## Instructions for the task
Repeat exactly, please, the opening lines of the data below, through and including the line where "The predicted pose" sits.
---+---
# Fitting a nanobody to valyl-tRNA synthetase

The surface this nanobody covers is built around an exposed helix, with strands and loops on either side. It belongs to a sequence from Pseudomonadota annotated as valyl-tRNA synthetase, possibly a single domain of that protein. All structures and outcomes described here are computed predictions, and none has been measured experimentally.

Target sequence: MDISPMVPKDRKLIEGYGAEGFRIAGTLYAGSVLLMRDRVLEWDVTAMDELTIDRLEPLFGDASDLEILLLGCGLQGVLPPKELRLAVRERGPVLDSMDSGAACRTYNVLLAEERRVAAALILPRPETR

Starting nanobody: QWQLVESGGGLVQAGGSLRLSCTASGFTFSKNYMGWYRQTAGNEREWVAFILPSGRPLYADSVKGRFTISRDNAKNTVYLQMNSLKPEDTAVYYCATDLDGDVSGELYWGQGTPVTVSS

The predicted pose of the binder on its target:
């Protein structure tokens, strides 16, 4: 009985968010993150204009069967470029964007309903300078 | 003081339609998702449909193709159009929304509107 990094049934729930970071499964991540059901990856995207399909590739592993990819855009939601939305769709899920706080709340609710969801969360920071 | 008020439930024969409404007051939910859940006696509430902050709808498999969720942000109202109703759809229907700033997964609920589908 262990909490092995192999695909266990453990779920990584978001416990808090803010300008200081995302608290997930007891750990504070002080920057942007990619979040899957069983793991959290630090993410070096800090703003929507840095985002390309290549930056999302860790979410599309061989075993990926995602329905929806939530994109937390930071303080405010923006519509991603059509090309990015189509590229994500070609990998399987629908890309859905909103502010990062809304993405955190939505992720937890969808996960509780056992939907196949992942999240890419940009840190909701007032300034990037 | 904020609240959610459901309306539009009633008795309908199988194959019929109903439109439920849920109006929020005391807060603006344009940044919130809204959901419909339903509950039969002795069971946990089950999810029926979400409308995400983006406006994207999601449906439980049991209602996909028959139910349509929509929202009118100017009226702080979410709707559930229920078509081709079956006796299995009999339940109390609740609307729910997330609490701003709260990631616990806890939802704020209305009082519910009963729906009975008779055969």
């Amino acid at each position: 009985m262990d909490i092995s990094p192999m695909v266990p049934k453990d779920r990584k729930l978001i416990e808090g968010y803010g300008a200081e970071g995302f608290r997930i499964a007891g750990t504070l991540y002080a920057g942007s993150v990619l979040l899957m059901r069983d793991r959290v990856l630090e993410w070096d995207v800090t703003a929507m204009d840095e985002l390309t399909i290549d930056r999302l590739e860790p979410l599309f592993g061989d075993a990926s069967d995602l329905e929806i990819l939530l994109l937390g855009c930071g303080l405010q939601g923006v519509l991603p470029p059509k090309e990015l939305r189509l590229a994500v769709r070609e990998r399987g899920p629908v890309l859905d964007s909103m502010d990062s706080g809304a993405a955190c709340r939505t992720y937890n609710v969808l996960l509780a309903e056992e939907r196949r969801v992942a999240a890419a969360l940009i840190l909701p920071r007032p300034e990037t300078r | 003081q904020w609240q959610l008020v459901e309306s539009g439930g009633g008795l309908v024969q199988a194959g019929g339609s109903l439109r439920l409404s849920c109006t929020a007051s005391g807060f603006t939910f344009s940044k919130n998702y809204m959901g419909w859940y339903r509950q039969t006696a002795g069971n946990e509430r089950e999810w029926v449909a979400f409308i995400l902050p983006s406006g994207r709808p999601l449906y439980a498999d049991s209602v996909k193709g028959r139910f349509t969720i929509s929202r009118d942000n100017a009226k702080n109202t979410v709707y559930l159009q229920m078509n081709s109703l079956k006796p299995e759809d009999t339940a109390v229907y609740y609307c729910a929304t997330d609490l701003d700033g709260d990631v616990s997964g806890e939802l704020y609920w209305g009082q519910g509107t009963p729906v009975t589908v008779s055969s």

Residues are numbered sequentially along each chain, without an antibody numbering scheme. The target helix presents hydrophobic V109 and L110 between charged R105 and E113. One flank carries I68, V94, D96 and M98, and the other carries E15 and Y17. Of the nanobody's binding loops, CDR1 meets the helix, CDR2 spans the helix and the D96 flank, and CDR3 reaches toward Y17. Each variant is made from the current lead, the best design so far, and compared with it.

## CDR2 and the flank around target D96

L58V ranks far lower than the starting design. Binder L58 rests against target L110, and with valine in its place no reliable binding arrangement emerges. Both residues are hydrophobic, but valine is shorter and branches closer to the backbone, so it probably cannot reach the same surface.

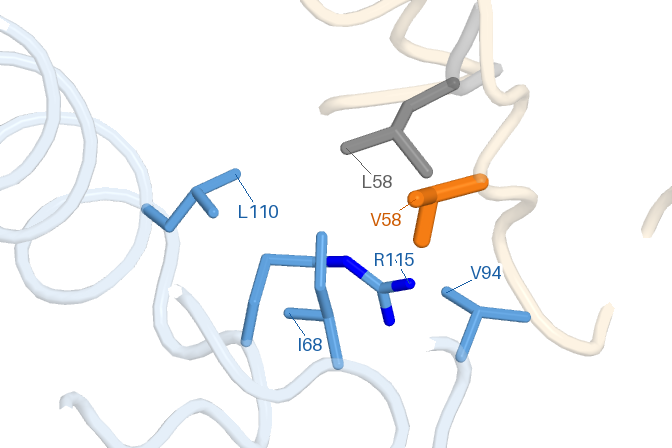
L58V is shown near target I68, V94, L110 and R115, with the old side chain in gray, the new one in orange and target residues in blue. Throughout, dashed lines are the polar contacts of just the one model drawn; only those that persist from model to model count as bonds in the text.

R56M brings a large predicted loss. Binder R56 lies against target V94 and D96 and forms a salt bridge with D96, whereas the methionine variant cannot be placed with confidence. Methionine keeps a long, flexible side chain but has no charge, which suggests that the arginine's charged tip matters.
---+---
## Answer space
# Fitting a nanobody to valyl-tRNA synthetase

The surface this nanobody covers is built around an exposed helix, with strands and loops on either side. It belongs to a sequence from Pseudomonadota annotated as valyl-tRNA synthetase, possibly a single domain of that protein. All structures and outcomes described here are computed predictions, and none has been measured experimentally.

Target sequence: MDISPMVPKDRKLIEGYGAEGFRIAGTLYAGSVLLMRDRVLEWDVTAMDELTIDRLEPLFGDASDLEILLLGCGLQGVLPPKELRLAVRERGPVLDSMDSGAACRTYNVLLAEERRVAAALILPRPETR

Starting nanobody: QWQLVESGGGLVQAGGSLRLSCTASGFTFSKNYMGWYRQTAGNEREWVAFILPSGRPLYADSVKGRFTISRDNAKNTVYLQMNSLKPEDTAVYYCATDLDGDVSGELYWGQGTPVTVSS

The predicted pose of the binder on its target:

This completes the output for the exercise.